In regard to the issue surrounding the discrepancy between the payments actually made by Moore, and the premiums actually remitted by Comcast to defendant UNUM, the court determined that Comcast, in fact, incurred expenses in excess of the amount contributed by Moore to administer the medical plan and that these expenses were allowable under ERISA. Therefore, the court determined that the defendants were not engaged in any scheme objectionable under ERISA.
After the district court granted summary judgment for the defendants, Moore then filed a motion to vacate this order and to reinstate all four counts of the plaintiff's first amended complaint as to all of the defendants. After a thorough review of this motion and accompanying evidence, the court denied the motion by order filed May 29, 1991. The court noted that the plaintiff had labeled the motion as one "to vacate," but that the plaintiff had relied on Fed. R. Civ. P. 59(e) in the body of the motion. The court analyzed the motion, accordingly, as one brought under that rule.
On appeal, the plaintiff raises the sole issue of "whether or not the district court committed error in refusing to grant the plaintiff's FRCP [sic] 59(e) motion to vacate the district court's order of summary judgment...." Thus, the only proper issue for consideration, on appeal, is whether the district court abused its discretion in denying Moore's motion to vacate, as all other issues surrounding her claims have been abandoned.

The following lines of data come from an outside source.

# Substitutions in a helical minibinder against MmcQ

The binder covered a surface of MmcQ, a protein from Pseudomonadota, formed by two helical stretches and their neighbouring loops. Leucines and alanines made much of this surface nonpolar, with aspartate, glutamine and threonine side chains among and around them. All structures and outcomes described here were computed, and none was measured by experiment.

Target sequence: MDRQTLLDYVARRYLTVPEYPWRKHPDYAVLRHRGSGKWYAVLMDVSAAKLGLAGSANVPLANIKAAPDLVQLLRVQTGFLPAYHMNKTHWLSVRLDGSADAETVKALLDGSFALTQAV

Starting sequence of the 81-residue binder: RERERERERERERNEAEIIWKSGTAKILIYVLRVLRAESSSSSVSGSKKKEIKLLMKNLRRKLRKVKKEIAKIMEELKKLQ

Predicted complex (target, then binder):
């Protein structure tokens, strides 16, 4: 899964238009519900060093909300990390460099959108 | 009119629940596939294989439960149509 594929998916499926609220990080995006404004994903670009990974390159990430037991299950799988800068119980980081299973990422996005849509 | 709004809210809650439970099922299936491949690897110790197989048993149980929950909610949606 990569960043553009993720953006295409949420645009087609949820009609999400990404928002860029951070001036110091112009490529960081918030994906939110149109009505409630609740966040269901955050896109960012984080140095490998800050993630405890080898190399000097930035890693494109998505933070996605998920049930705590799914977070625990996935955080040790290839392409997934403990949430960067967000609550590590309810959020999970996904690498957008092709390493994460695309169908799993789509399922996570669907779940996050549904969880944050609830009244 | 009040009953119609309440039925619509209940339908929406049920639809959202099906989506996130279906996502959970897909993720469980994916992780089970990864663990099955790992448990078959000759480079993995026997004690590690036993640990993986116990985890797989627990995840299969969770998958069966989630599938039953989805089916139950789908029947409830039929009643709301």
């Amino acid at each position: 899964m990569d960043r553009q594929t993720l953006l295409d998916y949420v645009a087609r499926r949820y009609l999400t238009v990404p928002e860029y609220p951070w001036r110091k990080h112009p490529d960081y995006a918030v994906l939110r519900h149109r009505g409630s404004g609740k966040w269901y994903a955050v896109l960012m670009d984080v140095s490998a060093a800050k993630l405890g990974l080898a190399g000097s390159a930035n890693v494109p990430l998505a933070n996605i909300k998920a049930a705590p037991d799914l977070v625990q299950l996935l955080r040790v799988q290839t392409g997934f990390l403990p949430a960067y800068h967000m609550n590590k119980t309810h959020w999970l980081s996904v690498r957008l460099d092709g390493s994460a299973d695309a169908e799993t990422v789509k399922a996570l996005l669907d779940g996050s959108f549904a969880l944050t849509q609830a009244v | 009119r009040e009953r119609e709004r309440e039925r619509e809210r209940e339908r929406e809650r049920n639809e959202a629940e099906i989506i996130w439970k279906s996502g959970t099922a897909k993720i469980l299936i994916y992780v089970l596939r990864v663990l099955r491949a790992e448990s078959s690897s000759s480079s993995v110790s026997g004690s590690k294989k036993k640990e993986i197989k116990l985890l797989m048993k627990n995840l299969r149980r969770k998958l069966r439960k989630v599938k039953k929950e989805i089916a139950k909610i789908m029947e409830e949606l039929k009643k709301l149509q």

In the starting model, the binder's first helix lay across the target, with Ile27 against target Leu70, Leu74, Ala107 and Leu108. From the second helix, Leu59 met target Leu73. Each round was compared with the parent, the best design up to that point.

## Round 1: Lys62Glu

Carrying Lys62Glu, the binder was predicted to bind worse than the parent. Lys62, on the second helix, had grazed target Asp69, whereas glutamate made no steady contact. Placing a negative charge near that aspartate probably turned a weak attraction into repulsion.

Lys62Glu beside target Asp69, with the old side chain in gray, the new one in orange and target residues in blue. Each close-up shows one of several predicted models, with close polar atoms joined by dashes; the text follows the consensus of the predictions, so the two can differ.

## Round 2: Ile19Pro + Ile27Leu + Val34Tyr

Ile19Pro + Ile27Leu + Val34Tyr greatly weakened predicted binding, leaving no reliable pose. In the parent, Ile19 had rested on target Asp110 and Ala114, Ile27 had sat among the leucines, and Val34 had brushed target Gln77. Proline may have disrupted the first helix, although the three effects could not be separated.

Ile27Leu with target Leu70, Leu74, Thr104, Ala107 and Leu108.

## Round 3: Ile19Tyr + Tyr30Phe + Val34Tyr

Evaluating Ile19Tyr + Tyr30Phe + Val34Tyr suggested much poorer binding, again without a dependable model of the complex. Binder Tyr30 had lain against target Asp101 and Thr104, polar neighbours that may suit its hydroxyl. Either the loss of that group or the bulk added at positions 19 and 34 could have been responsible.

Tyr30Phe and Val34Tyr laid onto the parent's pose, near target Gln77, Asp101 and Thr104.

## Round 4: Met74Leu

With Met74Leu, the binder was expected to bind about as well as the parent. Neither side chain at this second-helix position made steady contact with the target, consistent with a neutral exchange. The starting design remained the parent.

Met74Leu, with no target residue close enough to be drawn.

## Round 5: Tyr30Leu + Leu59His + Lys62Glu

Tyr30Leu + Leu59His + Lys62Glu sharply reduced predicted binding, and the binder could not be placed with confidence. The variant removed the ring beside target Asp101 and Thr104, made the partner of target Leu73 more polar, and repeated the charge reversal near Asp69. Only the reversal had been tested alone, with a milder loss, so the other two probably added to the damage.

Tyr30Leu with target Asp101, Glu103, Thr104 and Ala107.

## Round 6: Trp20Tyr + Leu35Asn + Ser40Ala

McMahon v. Libbey-Owens-Ford Co., 870 F.2d 1073, 1078 n. 1 (6th Cir. 1989) (per curiam); McMurphy v. City of Flushing, 802 F.2d 191, 198-99 (6th Cir. 1986).
The granting of a motion under Fed. R. Civ. P. 59(e) is within the sound discretion of the trial court. McMahon, 870 F.2d at 1079. As properly noted by the district court, the evidence submitted by Moore in support of her Rule 59 motion is not "newly discovered" and therefore, the district court did not abuse its discretion in denying the motion in this case. Huff v. Metropolitan Life Ins. Co., 675 F.2d 119, 122 (6th Cir. 1982). Moore's "new" legal theories presented in her motion to vacate, specifically that: (1) a fellow employee of Comcast was treated differently as a recipient of medical benefits; and (2) that the defendants made an "enforceable promise to plaintiff" that medical care benefits would be continued while she was on sick leave for her disability, are not proper grounds for granting a motion under Rule 59. Huff, 675 F.2d at 122 n. 6.
Accordingly, the district court's order denying the motion to vacate is hereby affirmed. Rule 9(b) (3), Rules of the Sixth Circuit.